3) Correction priority: not all errors are equal
The key insight for beginners: fix errors that change your biological conclusions, not errors that look ugly. A merge error connecting two neurons in your circuit of interest is far more important than a split error in a distant fragment you’ll never analyze. Impact-weighted triage is essential.
Core workflow
Load segmented patch in Neuroglancer or equivalent viewer.
Identify merge/split candidates by scrolling through z and checking 3D meshes for implausible morphology.
Apply correction: split merged segments at the boundary, merge split fragments by verifying continuity.
Recalculate quality indicators: did the correction improve local metrics?
Log decisions: record what was changed, why, and what evidence supported the decision.
Open the practice dataset in Neuroglancer and browse for 5 minutes
Minute-by-minute plan
**00:00-08:00
Segmentation goals**
“What would a perfect segmentation look like? Every neuron correctly labeled, every membrane correctly placed.”
Show a well-segmented region side-by-side with raw EM. Point out: each color = one neuron.
Then show the same region with errors highlighted. “This is reality. Our job is to find and fix these.”
**08:00-22:00
Error taxonomy with real examples**
Walk through one merge error: show the 3D mesh with impossible branching, navigate to the merge point in 2D slices, explain why the model failed (low contrast at a blood vessel).
Walk through one split error: show a dead-end axon fragment, then the continuation 3 sections later. Explain: thin process + poor contrast = model lost it.
Walk through one boundary error: show a synapse attributed to the wrong neuron because the membrane position is off by 2 pixels.
For each: “What would this error do to your analysis?”
**22:00-36:00
Guided correction round**
Learners work in pairs on 3 pre-identified errors (1 merge, 1 split, 1 ambiguous).
Instructor circulates, coaching on: “Show me the evidence before you correct.” “What would happen if this merge is actually correct — two branches of the same neuron?”
**36:00-48:00
Quality metric interpretation**
Introduce: “How do we know if our corrections actually helped?”
Brief overview of metrics: edge precision/recall (are the connections right?), segment size distributions (do sizes look biological after correction?).
Compute metrics before and after the correction round. Did they improve?
**48:00-60:00
Debrief and competency check**
Each learner presents one correction with evidence chain.
Group discussion: “Which correction had the biggest impact on the graph? Why?”
Exit ticket: “Name the error type you found hardest to detect and why.”
Studio activity: correction triage simulation (60-75 minutes)
Scenario: Your team has a freshly segmented 50x50x50 um subvolume containing approximately 200 neuron fragments. Automated error detection has flagged 25 candidate errors. You have time to fix 10.
Task sequence:
Review all 25 flagged candidates and classify each by error type (merge/split/boundary/uncertain).

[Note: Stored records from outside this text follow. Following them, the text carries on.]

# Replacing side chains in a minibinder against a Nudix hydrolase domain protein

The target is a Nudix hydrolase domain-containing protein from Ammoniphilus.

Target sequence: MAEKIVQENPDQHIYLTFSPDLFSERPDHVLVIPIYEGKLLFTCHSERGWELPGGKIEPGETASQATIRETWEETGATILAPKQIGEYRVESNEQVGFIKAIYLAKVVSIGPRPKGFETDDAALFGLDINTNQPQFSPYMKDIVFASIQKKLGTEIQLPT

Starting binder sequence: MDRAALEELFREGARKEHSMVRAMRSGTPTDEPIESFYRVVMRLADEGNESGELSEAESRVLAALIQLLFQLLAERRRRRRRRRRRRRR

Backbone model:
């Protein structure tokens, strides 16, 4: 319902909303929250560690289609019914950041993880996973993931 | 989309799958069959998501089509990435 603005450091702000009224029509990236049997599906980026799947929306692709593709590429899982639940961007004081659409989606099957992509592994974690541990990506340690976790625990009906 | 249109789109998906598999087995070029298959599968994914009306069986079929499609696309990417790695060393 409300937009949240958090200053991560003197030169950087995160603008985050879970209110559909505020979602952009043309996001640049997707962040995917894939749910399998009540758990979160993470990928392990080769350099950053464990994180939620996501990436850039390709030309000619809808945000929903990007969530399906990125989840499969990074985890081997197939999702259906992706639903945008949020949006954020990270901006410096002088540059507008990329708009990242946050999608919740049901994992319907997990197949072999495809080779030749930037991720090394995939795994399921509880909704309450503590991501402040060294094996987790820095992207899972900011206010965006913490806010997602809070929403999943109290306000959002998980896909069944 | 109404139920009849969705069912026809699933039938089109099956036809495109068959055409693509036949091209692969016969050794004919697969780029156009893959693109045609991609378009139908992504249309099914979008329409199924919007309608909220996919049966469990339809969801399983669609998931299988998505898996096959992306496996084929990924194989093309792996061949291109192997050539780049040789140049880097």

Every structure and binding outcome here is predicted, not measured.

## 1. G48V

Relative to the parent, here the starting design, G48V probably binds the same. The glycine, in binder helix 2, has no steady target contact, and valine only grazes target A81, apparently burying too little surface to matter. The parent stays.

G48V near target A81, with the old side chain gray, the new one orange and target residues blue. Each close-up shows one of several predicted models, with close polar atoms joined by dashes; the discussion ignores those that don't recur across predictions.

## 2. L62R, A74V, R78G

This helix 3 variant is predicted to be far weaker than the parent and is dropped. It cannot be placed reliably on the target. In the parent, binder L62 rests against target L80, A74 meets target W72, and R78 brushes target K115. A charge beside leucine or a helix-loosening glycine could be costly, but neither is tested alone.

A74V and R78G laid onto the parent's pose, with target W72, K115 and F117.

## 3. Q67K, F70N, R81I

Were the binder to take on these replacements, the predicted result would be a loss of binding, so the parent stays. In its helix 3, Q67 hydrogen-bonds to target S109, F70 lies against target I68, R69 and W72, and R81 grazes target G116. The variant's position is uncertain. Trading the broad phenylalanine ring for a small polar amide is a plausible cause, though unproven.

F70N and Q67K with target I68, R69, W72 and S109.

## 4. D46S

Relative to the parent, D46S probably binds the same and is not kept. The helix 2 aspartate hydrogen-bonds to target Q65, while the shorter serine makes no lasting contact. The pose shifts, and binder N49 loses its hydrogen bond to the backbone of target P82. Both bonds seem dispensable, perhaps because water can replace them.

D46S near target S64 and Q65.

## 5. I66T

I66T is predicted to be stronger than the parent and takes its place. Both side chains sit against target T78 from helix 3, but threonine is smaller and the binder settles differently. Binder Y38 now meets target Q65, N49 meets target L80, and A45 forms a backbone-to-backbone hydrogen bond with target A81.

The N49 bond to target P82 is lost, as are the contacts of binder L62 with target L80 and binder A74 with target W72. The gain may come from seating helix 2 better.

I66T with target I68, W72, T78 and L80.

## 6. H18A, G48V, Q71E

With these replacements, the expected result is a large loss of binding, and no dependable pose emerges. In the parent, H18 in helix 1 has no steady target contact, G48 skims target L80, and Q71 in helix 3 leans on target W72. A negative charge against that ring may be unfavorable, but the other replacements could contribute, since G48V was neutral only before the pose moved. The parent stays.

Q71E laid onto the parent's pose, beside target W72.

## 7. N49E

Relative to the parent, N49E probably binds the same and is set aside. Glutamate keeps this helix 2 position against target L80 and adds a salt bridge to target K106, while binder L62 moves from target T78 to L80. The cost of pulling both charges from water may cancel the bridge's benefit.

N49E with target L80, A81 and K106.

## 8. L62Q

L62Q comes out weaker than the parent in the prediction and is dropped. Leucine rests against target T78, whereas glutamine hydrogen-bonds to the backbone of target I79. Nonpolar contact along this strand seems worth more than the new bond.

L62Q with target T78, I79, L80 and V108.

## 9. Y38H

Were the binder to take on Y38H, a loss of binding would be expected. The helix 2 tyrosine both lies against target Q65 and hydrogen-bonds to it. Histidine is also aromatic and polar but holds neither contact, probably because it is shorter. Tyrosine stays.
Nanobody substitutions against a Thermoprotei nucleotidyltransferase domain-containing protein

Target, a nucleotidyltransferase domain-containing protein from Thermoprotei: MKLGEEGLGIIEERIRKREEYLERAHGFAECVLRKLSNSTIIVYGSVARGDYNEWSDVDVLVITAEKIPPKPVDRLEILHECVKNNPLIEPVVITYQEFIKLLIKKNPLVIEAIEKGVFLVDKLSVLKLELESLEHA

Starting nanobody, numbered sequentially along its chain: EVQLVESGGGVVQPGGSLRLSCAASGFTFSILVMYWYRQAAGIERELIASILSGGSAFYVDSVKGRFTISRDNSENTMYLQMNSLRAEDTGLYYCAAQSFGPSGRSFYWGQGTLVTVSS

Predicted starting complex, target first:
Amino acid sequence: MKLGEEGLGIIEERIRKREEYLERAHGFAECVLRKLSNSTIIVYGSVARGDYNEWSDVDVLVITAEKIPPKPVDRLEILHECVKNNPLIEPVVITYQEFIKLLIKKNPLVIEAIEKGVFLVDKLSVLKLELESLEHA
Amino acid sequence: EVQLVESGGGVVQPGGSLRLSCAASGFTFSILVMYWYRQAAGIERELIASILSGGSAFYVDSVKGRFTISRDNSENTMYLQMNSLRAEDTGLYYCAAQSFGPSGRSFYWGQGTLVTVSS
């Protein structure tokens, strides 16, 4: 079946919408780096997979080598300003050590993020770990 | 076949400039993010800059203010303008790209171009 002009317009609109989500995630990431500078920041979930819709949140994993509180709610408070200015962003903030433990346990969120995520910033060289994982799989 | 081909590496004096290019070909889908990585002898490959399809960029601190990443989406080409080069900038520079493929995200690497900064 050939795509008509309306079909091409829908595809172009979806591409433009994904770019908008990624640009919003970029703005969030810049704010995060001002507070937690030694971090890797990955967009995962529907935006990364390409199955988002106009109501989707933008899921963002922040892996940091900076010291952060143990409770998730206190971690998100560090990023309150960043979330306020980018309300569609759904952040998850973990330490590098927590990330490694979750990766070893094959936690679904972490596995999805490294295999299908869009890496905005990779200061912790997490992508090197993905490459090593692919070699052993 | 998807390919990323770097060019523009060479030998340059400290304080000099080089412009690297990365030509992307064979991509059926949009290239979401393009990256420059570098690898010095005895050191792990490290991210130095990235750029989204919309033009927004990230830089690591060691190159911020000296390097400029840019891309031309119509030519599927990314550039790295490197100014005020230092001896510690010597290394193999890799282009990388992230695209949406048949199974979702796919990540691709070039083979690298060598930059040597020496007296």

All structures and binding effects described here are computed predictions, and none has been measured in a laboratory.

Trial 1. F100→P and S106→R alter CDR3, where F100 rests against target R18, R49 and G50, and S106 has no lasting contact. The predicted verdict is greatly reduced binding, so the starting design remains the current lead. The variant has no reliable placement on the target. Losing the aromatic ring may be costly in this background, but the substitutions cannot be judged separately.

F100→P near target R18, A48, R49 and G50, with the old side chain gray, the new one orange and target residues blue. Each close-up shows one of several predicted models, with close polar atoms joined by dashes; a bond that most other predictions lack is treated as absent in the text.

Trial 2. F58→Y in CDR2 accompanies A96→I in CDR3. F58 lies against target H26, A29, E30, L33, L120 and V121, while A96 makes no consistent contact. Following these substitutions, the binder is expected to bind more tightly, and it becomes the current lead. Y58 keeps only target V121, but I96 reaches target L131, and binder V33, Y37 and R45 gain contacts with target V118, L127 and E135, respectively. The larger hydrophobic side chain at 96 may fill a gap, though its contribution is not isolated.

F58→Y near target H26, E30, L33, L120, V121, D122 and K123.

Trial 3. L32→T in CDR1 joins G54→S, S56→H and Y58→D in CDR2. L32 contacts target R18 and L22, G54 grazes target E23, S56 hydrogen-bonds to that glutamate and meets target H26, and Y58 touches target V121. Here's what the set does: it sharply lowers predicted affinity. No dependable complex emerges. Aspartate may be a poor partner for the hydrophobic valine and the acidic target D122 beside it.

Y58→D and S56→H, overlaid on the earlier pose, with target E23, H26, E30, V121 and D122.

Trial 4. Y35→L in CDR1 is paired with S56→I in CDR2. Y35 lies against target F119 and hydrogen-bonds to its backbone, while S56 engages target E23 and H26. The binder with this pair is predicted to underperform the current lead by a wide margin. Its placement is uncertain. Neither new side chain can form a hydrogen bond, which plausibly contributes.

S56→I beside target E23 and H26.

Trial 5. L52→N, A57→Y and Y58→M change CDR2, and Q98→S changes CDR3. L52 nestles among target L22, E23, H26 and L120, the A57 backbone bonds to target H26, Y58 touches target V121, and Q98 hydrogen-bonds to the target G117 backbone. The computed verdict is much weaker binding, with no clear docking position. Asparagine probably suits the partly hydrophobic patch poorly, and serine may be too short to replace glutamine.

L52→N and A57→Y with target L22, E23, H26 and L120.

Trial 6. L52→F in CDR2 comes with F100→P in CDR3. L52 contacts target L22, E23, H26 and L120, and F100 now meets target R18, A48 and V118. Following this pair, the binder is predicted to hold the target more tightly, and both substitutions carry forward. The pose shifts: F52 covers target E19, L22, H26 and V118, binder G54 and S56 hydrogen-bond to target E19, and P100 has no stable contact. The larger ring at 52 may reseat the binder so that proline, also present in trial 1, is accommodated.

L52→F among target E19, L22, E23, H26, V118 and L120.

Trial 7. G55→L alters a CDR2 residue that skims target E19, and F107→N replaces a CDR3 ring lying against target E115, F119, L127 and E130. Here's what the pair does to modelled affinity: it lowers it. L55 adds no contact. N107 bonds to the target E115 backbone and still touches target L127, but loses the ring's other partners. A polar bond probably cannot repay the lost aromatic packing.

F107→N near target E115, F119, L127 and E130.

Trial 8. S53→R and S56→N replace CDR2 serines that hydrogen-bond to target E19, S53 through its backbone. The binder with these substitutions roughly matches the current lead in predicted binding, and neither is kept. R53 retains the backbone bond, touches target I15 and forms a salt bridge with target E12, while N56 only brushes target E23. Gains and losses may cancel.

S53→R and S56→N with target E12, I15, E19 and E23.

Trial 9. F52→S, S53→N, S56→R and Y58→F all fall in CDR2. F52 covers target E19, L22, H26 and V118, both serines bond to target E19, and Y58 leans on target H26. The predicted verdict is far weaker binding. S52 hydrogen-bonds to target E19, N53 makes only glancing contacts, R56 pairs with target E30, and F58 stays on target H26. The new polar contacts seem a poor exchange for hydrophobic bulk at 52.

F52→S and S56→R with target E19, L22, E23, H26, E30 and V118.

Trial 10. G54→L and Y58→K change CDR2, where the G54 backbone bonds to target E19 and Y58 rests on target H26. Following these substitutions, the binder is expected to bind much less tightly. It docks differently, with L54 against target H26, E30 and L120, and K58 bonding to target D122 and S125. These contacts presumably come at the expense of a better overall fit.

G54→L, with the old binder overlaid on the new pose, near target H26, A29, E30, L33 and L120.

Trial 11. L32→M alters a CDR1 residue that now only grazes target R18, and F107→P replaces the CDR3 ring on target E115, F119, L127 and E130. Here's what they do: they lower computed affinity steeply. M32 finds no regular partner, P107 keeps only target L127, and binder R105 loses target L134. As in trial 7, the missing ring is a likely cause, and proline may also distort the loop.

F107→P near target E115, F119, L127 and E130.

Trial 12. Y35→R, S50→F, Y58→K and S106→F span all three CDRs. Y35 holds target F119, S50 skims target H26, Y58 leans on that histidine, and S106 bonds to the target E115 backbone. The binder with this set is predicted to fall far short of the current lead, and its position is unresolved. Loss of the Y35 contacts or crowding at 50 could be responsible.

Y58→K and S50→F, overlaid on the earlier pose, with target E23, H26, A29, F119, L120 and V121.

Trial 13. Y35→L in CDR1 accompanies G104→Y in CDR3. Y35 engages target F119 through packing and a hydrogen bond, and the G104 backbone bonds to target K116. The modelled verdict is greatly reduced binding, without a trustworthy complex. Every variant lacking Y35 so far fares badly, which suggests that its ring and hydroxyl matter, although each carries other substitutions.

Rank by estimated impact: which corrections would most change the connectivity graph?
Fix the top 10 in priority order, documenting each correction.
Compute before/after metrics for the subvolume.
Write a 3-sentence “release note” summarizing what was fixed and what remains.
Expected outputs:
Ranked error list with type classifications and impact estimates.
Correction log with before/after evidence for each fix.
Metric summary table.
Release note.
Assessment rubric
Minimum pass: Correct error labels and at least one valid correction with evidence.
Strong performance: Correction prioritization explicitly tied to downstream analysis impact. Metrics show measurable improvement.
Common failure to flag: Correction without evidence of quality change — fixing things without checking whether it helped.